Document responsibilities across identity, network, runtime, and data layers. Ask for a RACI or responsibility matrix covering SSO, logging, backups, and incident response. Misaligned expectations create gaps during outages. Clarity early enables enforceable commitments and faster collaboration when the unexpected unfolds on a Friday evening.







Read the report period, trust criteria covered, complementary user entity controls, subservice organizations, and exceptions. Translate exceptions into risk statements with impact and likelihood. Ask for bridge letters to cover gaps. Confirm fixes with dated artifacts, not promises delivered after procurement signs.

A badge shows intent; sustained control operation shows maturity. Compare statement of applicability or controls matrix with your requirements. Check surveillance audit cadence and nonconformities. CSA STAR entries often reveal more than glossy one‑pagers. Triangulate claims across documents to surface inconsistencies early.

Tailor questions by data sensitivity, user counts, and integration depth.
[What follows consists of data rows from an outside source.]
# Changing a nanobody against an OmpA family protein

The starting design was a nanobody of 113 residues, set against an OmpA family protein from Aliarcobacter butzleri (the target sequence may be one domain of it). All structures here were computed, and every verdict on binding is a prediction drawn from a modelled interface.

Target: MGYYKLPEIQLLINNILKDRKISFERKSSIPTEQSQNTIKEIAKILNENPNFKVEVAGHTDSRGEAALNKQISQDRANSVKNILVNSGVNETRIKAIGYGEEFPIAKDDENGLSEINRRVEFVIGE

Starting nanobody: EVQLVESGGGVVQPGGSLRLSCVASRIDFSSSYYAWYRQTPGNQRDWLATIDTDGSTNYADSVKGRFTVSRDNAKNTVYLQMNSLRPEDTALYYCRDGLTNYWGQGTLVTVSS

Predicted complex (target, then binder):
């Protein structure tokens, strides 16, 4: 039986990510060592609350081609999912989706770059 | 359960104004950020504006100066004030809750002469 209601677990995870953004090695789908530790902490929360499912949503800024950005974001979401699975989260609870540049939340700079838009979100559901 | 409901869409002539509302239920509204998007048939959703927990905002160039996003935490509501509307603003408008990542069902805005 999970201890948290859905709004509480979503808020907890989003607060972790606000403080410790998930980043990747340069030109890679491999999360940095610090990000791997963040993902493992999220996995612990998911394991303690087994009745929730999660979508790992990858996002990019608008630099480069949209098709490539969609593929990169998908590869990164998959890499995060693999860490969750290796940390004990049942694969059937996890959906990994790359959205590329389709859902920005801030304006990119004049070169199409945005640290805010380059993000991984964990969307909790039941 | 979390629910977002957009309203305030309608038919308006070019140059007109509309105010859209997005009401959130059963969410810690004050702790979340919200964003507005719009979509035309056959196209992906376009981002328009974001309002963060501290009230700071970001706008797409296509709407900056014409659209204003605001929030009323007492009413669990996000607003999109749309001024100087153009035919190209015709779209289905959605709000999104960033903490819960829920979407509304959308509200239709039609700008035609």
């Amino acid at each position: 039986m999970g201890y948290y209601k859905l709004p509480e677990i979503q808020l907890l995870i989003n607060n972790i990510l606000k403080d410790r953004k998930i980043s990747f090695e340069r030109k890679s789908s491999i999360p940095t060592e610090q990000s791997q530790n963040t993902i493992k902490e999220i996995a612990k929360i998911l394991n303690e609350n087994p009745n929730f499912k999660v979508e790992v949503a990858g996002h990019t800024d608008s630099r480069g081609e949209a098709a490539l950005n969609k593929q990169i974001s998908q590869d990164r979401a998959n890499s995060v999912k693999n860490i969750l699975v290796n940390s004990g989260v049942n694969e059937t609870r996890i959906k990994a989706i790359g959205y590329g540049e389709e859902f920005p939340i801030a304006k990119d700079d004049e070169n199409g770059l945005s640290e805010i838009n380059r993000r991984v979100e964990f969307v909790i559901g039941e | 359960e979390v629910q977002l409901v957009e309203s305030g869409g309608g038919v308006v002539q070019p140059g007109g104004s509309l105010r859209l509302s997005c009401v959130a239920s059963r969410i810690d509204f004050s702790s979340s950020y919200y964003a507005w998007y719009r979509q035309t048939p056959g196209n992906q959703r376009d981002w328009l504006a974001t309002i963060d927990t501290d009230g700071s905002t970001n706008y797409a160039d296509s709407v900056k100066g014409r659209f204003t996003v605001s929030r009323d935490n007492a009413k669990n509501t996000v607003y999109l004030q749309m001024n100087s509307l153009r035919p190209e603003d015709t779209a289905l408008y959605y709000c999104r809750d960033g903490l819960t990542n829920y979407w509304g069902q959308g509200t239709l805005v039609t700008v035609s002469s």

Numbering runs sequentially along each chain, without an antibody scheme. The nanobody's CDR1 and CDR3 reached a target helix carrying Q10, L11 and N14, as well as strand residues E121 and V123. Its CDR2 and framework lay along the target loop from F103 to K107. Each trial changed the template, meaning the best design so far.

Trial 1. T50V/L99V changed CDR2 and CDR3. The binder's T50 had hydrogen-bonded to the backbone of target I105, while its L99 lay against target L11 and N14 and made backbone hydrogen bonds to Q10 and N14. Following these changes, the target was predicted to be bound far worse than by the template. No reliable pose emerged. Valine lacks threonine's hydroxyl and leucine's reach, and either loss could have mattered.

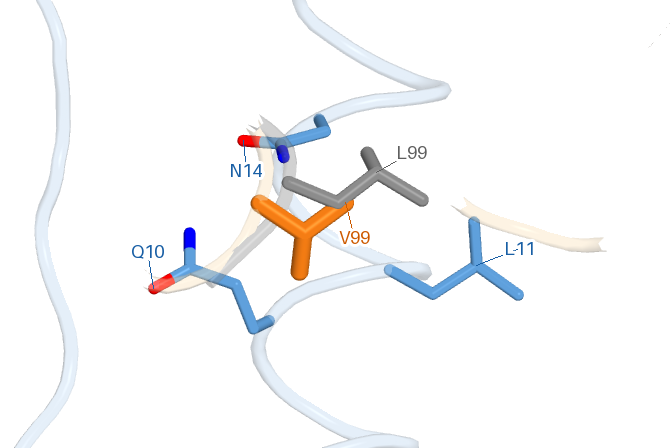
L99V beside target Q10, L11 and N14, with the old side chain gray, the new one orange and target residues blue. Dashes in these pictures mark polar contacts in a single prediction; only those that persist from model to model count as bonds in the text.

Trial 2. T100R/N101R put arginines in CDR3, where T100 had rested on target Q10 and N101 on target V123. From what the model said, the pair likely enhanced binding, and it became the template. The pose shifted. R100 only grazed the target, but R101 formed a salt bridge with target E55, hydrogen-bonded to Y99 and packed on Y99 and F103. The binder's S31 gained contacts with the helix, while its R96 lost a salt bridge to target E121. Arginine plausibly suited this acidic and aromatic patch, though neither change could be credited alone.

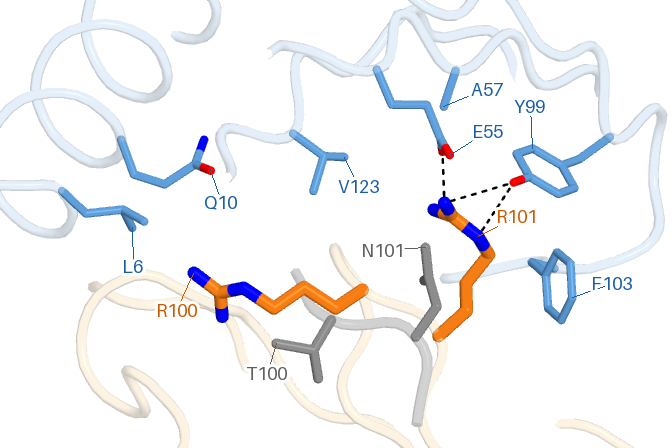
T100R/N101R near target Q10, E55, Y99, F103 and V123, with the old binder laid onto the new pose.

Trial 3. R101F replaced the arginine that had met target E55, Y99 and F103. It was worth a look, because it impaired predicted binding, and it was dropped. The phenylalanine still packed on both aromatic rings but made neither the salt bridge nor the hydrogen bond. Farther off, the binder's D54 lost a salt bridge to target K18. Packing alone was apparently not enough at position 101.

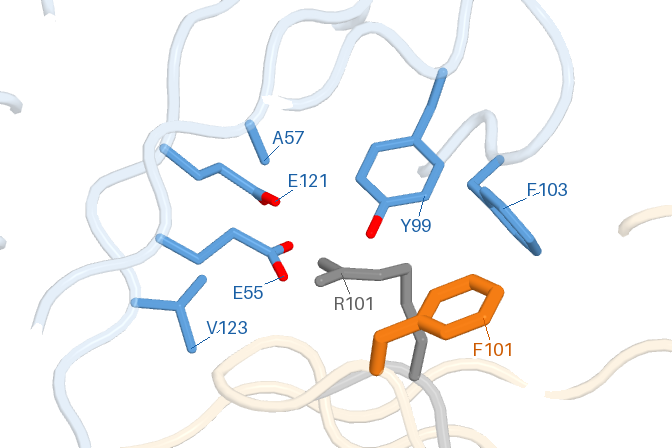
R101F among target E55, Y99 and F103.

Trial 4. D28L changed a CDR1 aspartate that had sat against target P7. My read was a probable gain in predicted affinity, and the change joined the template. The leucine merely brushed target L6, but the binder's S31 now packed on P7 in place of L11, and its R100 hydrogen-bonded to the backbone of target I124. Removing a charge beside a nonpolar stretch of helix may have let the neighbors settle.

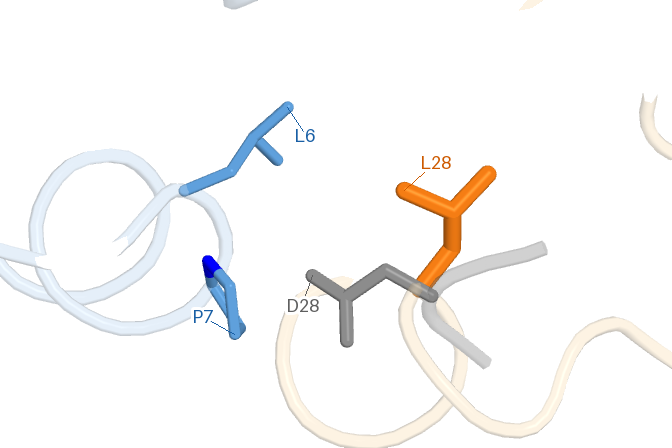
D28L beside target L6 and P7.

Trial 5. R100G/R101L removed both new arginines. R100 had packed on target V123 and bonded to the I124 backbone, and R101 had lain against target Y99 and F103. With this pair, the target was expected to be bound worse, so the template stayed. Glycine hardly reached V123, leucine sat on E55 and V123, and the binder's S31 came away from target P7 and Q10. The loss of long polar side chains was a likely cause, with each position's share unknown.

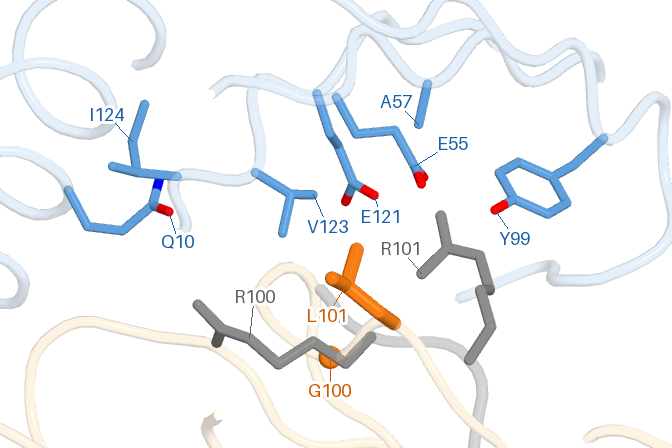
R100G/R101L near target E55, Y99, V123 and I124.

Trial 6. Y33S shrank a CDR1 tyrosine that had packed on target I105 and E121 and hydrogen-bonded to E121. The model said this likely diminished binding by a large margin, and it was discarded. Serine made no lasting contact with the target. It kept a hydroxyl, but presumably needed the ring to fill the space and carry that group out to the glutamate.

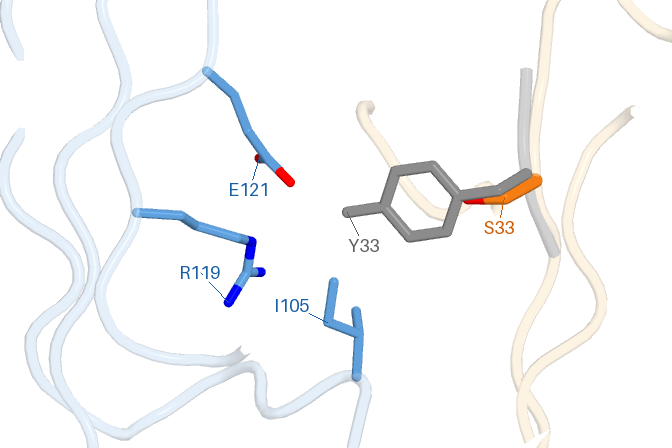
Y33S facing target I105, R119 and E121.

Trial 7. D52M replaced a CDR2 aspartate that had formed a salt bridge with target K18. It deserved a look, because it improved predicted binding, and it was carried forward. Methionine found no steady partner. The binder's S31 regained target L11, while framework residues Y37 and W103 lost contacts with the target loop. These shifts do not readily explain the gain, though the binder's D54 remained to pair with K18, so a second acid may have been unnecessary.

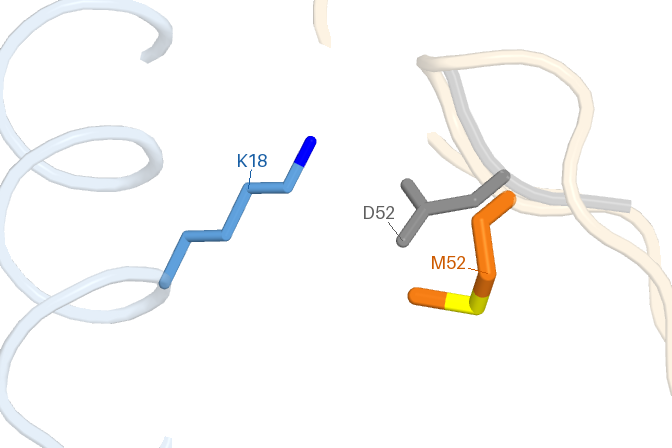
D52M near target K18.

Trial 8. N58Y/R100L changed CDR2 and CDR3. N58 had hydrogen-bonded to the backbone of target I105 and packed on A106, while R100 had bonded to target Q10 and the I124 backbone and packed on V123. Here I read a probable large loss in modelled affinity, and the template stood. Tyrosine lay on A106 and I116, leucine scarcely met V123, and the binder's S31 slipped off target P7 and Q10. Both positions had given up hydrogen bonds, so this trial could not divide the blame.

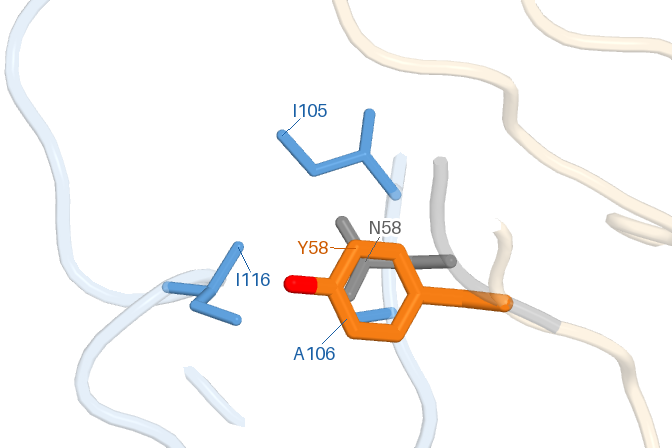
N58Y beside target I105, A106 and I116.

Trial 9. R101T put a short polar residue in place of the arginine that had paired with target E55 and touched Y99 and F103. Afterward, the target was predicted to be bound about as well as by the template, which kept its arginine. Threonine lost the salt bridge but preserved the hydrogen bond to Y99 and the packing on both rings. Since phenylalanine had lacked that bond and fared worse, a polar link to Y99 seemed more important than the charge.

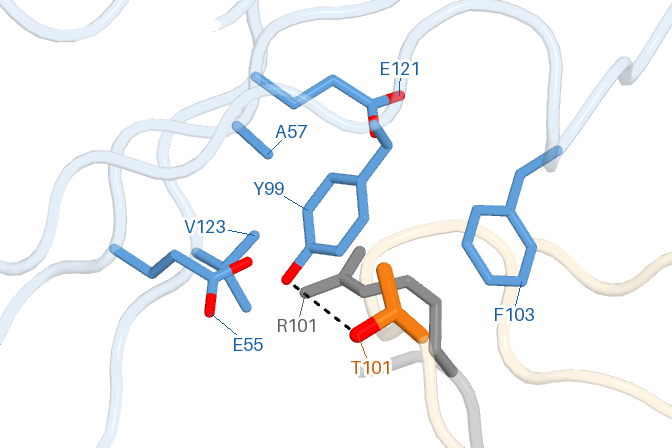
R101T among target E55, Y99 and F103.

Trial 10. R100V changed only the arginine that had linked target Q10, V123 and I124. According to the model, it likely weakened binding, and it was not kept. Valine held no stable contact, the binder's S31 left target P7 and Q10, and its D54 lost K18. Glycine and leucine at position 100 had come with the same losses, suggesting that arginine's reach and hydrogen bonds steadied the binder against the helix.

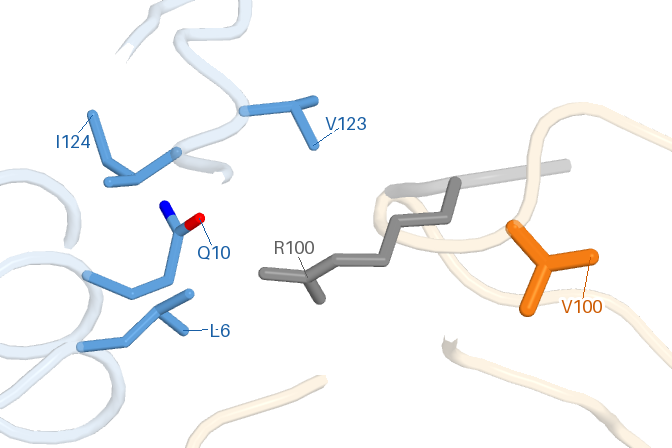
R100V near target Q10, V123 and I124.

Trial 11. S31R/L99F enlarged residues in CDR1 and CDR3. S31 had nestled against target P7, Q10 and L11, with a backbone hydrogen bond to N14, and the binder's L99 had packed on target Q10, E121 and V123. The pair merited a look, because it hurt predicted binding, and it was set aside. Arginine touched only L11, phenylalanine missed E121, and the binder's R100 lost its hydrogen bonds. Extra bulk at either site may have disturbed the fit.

Use CAIQ or SIG libraries as starting points, but trim duplicates and jargon. Provide definitions and scoring guidance. Vendors answer better when they feel respected, and you get cleaner signals faster.

Request live demos of logging, alerting, and access reviews. Spot‑check backups, SSO settings, and role mappings in a sandbox. Compare answers to config screenshots and ticket histories. Light sampling discourages fiction, celebrates excellence, and reveals teams that value transparency under gentle pressure.
Include breach notification timelines, audit rights, vulnerability disclosure expectations, and transparent subprocessor updates. Bind commitments to service levels with remedies. Reference control baselines rather than vague best practices. Strong words are friendliest when they remove uncertainty and set mutually achievable standards.
Ask for RPO and RTO targets, documented recovery playbooks, and tested failover. Probe backup immutability, restore drills, and chaos exercises. Multi‑AZ or region architecture matters less than proof it works. Stories of past recoveries teach more than polished diagrams ever could.
Confirm named contacts, 24x7 channels, initial response times, and regulatory notifications. Review incident classifications, tabletop frequency, and customer update templates. Encourage responsible disclosure and bug bounty programs. When the page goes off, practiced communication preserves trust while engineers contain impact.